If five years ago half the children abandoned by HIV-positive women were segregated in hospitals, Voronin says "baby houses" are gradually overcoming their reluctance to take in these children.
The government has also stepped up the fight against HIV/AIDS, with President Vladimir Putin earmarking $105 million for fighting HIV/AIDS in 2006 -- a 20-fold increase from the previous year.
Public misconceptions and discrimination against HIV sufferers, however, are still deeply ingrained in Russian society.
Vornin says it will take many more years before children with HIV are no longer treated as outcasts.
The government has stepped up the fight against HIV/AIDS by drastically increasing funding for combating HIV/AIDS in 2006.
"People are still scared, they think these children have no future," Voronin said. "They [children] are denied opportunities because of prejudices that they won't live long, that they are easily infectious. In reality, this is absolutely not true. New medicines are available now. But what was in people's head 20 years ago has not changed. The worst punishment for these children is not HIV, it is society's prejudice.

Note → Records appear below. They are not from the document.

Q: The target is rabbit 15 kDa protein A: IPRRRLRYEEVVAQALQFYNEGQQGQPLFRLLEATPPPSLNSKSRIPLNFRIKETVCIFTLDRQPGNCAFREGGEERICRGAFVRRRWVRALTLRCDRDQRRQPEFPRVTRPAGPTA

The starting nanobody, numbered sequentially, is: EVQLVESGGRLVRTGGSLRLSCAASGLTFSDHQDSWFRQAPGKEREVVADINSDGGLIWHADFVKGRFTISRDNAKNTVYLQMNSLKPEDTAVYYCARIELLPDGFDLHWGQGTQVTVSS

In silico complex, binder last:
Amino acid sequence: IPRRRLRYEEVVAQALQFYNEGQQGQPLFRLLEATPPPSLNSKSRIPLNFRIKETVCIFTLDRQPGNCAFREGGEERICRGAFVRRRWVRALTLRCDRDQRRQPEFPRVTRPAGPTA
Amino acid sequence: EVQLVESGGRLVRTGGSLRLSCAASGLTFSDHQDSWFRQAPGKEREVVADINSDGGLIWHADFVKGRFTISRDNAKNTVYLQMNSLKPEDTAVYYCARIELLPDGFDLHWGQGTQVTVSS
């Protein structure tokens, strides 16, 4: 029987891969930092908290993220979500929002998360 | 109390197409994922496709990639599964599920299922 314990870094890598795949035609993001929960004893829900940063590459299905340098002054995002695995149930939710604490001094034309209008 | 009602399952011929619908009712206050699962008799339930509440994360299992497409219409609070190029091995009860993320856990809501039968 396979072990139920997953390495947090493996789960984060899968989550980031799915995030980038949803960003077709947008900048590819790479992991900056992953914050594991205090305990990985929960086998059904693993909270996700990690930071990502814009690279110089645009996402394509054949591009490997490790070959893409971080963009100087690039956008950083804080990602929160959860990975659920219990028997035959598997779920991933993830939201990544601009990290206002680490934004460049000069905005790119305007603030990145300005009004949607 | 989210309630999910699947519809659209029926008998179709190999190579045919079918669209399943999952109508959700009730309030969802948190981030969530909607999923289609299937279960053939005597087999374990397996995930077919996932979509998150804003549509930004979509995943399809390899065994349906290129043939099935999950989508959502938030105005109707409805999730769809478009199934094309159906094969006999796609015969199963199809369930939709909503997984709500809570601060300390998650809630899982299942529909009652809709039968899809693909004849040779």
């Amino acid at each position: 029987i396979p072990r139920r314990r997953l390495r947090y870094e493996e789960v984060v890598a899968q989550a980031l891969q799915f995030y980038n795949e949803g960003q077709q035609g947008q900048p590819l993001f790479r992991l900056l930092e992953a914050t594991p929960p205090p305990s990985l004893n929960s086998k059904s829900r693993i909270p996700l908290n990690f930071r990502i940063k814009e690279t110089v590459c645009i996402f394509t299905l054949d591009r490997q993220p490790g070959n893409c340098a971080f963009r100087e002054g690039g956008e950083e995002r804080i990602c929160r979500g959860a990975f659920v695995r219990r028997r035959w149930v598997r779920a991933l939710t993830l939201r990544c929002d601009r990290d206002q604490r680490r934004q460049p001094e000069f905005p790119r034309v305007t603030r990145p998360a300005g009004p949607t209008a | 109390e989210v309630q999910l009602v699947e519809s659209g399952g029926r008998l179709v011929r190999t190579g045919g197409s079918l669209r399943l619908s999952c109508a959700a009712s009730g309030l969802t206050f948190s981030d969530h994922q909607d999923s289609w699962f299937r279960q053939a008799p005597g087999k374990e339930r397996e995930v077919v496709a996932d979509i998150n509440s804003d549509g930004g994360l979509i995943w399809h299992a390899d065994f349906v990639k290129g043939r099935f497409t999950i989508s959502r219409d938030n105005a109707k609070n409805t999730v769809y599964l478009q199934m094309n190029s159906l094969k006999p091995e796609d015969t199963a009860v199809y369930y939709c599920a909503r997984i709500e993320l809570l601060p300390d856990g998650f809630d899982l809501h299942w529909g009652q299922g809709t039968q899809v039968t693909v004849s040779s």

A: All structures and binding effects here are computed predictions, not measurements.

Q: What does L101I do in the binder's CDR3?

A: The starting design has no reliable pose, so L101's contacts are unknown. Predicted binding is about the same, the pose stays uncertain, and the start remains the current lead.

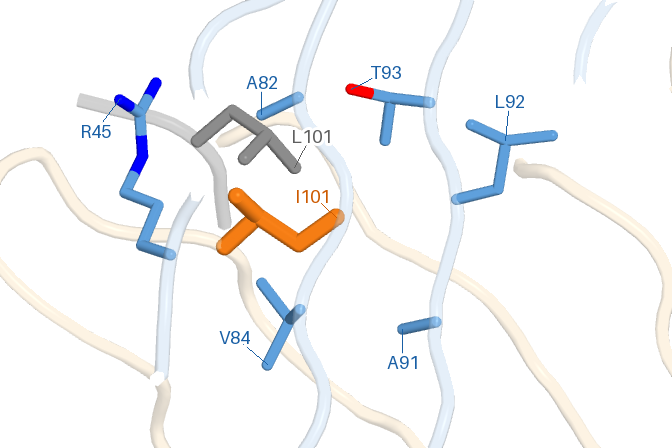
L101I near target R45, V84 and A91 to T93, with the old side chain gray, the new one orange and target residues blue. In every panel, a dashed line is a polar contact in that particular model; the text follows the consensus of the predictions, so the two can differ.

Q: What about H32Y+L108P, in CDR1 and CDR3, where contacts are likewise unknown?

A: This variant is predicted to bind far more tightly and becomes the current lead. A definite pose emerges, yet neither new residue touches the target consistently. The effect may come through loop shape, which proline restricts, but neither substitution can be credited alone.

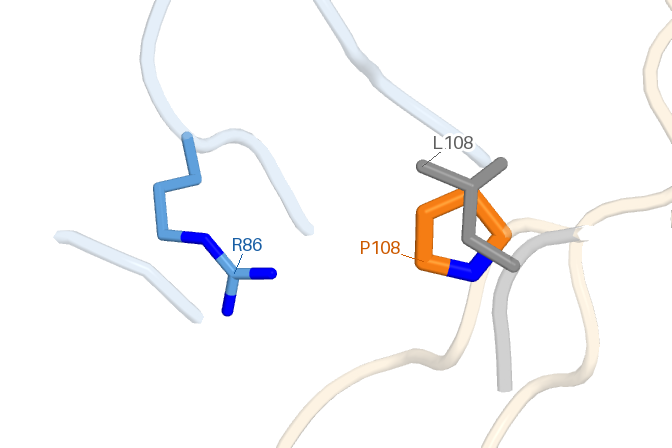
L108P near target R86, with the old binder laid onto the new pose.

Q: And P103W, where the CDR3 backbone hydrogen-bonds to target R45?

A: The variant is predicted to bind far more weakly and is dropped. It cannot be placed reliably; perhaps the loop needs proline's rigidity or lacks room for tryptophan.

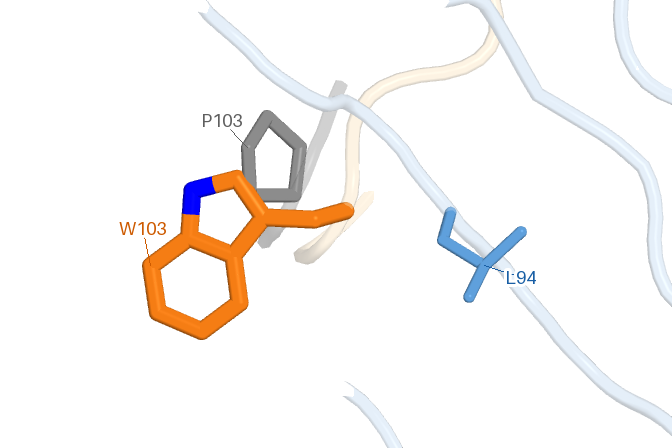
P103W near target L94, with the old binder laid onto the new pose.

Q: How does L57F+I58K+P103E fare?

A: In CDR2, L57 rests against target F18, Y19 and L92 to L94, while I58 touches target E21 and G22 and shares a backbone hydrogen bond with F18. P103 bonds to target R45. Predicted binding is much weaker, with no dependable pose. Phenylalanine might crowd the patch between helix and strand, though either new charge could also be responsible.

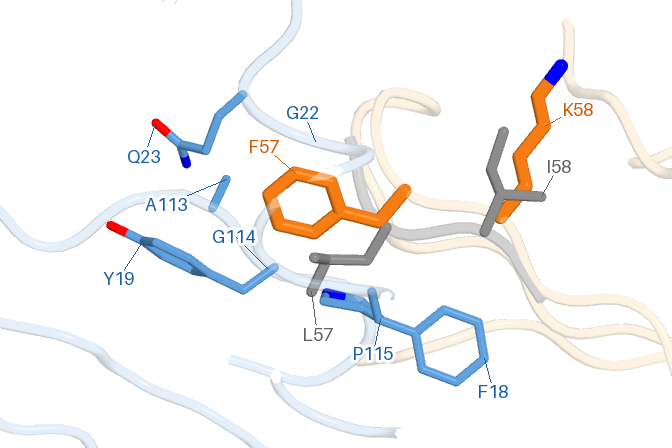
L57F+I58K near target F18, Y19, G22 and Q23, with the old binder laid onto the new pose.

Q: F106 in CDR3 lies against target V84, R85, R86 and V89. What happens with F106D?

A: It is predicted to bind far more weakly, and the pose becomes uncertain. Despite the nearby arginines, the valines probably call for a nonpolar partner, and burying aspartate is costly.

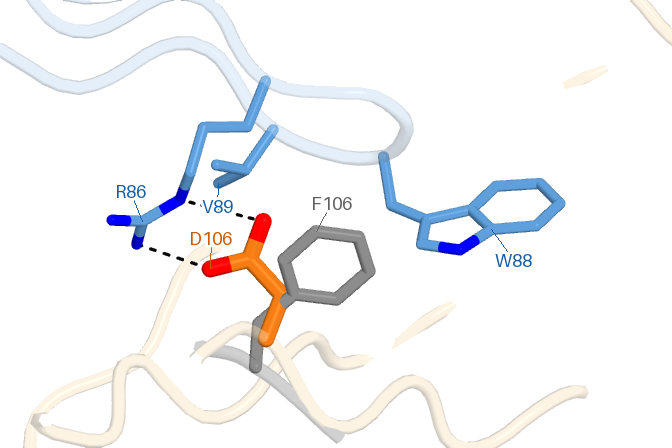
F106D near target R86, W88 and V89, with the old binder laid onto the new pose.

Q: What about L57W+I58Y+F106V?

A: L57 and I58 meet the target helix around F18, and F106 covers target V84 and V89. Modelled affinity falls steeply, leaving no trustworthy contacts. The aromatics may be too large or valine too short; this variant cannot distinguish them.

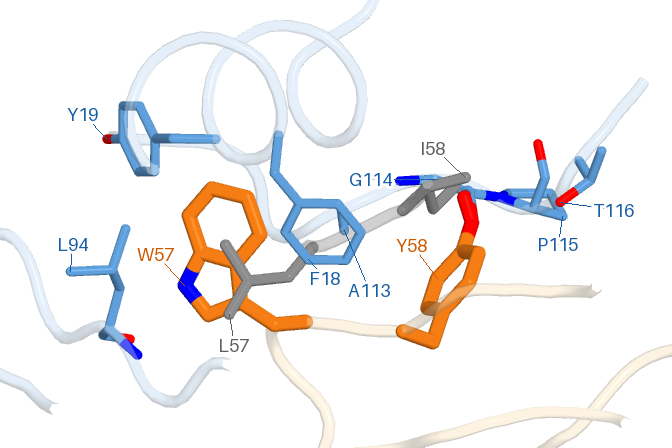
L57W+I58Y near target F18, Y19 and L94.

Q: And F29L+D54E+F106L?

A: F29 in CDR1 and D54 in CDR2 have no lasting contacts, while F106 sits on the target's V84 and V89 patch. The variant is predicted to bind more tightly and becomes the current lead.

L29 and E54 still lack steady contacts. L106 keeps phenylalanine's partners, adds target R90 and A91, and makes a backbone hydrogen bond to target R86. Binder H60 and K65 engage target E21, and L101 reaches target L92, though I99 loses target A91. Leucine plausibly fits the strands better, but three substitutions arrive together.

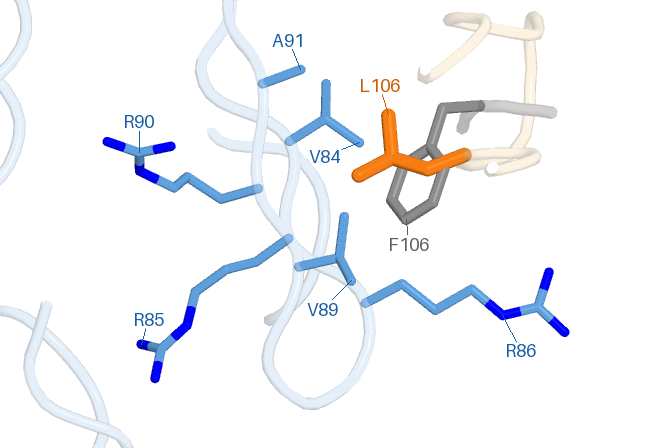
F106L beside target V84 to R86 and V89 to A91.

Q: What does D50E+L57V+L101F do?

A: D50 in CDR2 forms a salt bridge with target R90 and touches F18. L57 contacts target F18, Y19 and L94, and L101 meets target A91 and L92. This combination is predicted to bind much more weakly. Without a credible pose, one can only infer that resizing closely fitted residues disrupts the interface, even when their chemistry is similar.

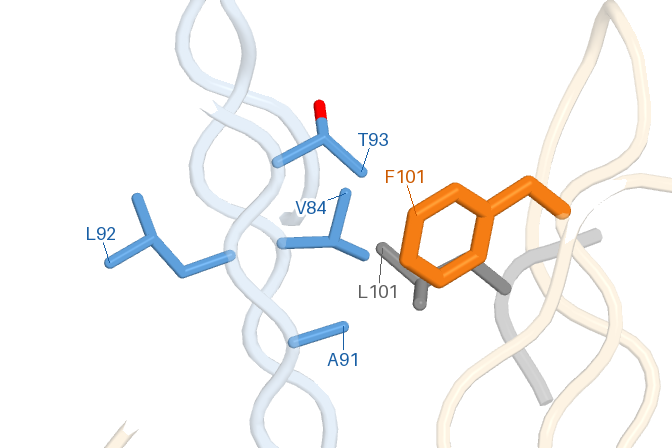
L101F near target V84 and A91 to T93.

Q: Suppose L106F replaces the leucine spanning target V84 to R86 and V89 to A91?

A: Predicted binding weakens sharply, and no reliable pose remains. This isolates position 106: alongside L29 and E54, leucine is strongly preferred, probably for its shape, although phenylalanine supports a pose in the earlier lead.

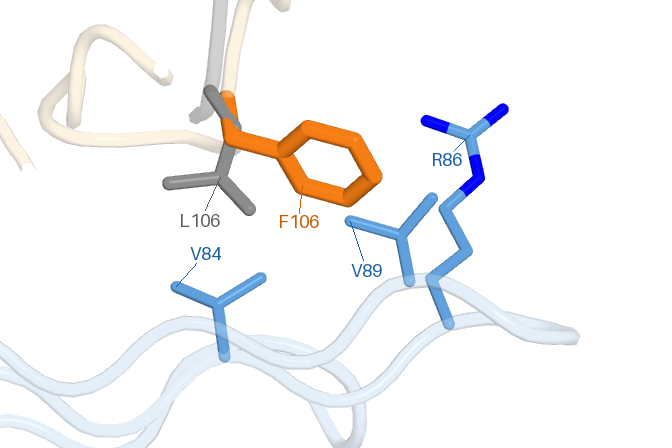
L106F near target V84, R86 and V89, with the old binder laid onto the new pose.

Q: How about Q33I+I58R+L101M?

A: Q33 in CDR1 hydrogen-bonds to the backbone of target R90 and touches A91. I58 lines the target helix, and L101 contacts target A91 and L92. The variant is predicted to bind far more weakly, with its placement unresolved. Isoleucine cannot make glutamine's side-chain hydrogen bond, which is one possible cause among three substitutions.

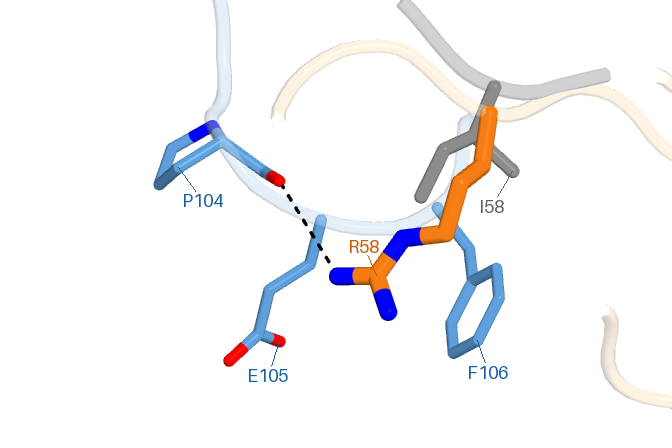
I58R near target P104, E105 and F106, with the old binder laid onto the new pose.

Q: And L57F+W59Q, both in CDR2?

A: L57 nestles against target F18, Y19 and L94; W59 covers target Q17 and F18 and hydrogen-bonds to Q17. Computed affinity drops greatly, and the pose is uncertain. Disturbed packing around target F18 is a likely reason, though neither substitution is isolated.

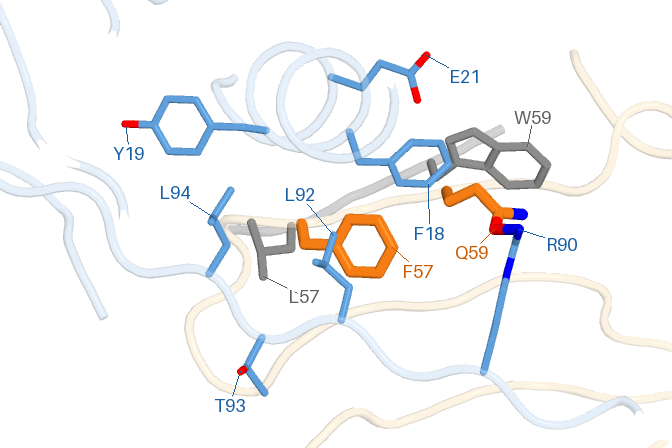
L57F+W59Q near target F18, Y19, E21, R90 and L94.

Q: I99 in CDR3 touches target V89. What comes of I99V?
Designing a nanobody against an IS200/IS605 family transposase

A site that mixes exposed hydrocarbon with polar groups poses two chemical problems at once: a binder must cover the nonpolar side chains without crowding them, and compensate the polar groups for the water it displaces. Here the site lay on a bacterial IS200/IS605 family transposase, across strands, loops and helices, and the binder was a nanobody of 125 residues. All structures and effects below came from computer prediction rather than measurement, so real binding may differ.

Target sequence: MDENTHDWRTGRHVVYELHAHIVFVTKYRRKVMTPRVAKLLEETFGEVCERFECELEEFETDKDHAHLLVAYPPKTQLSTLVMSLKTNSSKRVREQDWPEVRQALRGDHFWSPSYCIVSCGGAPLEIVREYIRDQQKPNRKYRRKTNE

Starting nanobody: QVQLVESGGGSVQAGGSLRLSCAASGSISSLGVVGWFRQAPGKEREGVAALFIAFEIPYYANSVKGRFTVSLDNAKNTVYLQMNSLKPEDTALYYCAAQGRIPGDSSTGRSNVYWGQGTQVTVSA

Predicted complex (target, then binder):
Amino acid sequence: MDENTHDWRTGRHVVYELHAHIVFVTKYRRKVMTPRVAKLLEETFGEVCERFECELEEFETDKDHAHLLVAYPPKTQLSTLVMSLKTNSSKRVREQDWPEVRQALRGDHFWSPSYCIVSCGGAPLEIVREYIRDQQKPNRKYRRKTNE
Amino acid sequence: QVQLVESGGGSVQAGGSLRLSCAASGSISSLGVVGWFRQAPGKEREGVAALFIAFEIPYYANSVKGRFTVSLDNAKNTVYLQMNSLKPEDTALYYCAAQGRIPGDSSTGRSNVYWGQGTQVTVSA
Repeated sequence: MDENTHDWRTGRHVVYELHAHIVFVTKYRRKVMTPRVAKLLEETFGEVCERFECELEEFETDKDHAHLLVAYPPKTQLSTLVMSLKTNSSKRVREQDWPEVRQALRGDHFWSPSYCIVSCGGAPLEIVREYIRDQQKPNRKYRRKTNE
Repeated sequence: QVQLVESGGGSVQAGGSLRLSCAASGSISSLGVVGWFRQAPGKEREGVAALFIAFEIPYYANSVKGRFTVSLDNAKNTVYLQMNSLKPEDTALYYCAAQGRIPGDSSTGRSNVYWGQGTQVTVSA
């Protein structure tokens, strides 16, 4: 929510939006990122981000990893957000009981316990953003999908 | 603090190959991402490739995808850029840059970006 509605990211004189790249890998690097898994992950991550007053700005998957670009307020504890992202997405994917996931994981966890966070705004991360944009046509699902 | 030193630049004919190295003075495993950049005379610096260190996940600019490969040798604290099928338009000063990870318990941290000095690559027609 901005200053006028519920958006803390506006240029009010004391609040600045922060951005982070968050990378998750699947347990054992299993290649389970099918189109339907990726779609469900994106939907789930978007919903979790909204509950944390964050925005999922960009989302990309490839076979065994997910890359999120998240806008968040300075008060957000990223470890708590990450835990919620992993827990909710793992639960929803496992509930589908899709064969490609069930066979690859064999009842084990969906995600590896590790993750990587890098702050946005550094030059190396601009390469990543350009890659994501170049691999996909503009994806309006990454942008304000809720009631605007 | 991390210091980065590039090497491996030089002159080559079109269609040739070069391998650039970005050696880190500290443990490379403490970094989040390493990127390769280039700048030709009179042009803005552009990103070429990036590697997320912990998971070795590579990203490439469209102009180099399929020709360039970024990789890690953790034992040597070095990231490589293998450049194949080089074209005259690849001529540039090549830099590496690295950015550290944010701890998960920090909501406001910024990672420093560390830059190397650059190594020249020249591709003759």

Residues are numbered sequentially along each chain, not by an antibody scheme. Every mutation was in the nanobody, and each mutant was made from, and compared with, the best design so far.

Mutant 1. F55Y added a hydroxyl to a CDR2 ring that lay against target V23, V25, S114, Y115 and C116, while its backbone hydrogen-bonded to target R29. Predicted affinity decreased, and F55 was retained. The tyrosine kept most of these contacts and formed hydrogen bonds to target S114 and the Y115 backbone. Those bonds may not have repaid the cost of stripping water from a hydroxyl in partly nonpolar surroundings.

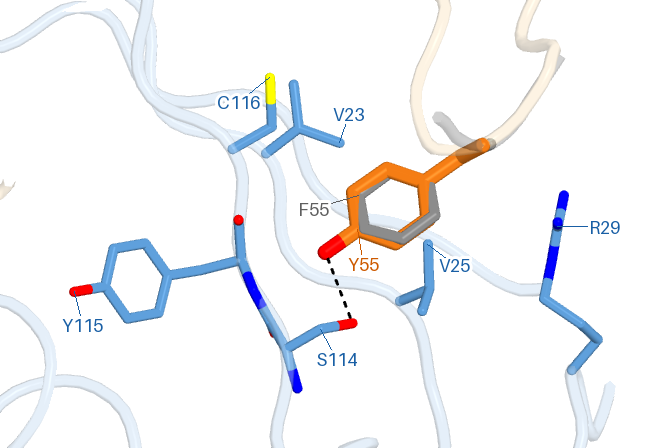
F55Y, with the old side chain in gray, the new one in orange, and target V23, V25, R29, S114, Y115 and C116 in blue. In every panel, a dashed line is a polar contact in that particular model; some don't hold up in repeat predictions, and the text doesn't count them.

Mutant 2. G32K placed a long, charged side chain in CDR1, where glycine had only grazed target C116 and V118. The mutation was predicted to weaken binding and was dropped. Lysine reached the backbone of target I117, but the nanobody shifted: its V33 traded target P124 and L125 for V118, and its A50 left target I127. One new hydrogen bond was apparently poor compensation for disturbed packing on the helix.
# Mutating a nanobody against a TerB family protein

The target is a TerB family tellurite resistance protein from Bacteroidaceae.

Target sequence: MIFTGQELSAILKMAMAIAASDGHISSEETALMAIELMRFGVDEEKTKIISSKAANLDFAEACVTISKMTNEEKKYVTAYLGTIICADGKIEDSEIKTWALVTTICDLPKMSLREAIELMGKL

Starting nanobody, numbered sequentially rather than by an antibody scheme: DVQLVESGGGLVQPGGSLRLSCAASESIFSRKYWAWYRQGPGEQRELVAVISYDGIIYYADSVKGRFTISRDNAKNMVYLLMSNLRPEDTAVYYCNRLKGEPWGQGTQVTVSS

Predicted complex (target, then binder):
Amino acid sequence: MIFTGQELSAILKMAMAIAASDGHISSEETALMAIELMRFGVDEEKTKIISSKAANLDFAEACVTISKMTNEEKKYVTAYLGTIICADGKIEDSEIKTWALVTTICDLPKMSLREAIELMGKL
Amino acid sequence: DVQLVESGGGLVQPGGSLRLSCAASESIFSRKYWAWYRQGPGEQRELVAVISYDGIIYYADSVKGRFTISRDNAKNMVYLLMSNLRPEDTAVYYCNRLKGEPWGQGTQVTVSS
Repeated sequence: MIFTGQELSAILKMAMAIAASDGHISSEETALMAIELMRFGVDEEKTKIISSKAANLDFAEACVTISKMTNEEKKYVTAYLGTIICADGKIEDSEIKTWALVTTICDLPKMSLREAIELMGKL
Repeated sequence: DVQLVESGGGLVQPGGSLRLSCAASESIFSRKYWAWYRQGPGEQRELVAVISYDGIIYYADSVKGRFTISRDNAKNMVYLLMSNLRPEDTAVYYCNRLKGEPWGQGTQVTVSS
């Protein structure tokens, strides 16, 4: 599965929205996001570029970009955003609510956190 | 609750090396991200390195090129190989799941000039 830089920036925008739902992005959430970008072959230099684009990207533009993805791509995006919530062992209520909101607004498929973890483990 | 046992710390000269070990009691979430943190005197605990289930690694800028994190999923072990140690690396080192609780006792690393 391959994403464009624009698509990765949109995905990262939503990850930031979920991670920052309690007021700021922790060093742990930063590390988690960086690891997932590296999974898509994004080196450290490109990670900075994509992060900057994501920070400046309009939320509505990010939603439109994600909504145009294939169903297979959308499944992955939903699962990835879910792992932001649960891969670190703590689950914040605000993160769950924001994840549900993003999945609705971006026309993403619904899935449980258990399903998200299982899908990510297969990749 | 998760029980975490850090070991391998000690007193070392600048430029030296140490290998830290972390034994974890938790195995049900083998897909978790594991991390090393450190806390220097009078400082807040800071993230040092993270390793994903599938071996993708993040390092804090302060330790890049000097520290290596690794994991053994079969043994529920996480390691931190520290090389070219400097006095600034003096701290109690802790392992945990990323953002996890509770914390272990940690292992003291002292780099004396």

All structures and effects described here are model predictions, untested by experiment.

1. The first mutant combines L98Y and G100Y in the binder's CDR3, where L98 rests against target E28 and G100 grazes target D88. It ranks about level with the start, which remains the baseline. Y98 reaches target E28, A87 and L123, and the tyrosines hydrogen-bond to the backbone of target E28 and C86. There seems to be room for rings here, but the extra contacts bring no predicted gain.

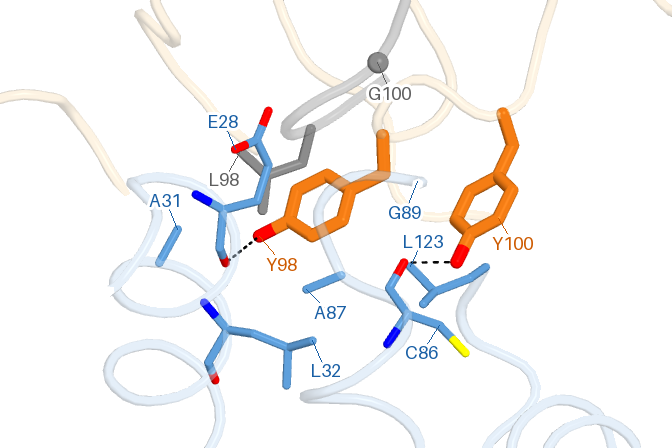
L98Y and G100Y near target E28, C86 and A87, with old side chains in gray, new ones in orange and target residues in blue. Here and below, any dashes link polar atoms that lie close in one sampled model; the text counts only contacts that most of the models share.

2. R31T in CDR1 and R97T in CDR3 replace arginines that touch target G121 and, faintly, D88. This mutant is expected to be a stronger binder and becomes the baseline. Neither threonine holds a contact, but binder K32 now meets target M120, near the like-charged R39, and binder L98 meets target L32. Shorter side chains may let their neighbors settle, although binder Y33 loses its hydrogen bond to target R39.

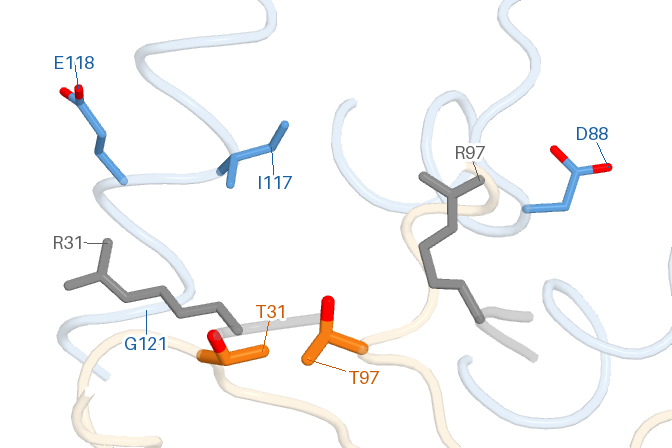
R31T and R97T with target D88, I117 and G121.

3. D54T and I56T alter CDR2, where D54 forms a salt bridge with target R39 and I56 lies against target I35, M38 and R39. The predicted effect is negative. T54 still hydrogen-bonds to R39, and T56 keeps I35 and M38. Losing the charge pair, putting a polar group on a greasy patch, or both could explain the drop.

This is the most terrible punishment."
After 15 years of work at Ust-Izhora, Voronin is well placed to speak about the prejudice against HIV.
When the Republican Hospital for Infectious Diseases was launched in 1991, local residents actively lobbied to have it either closed down or moved to Siberia.
The clinic was created after 270 children were infected with the virus in hospitals in southern Russia, in what remains the country's most shocking HIV scandal.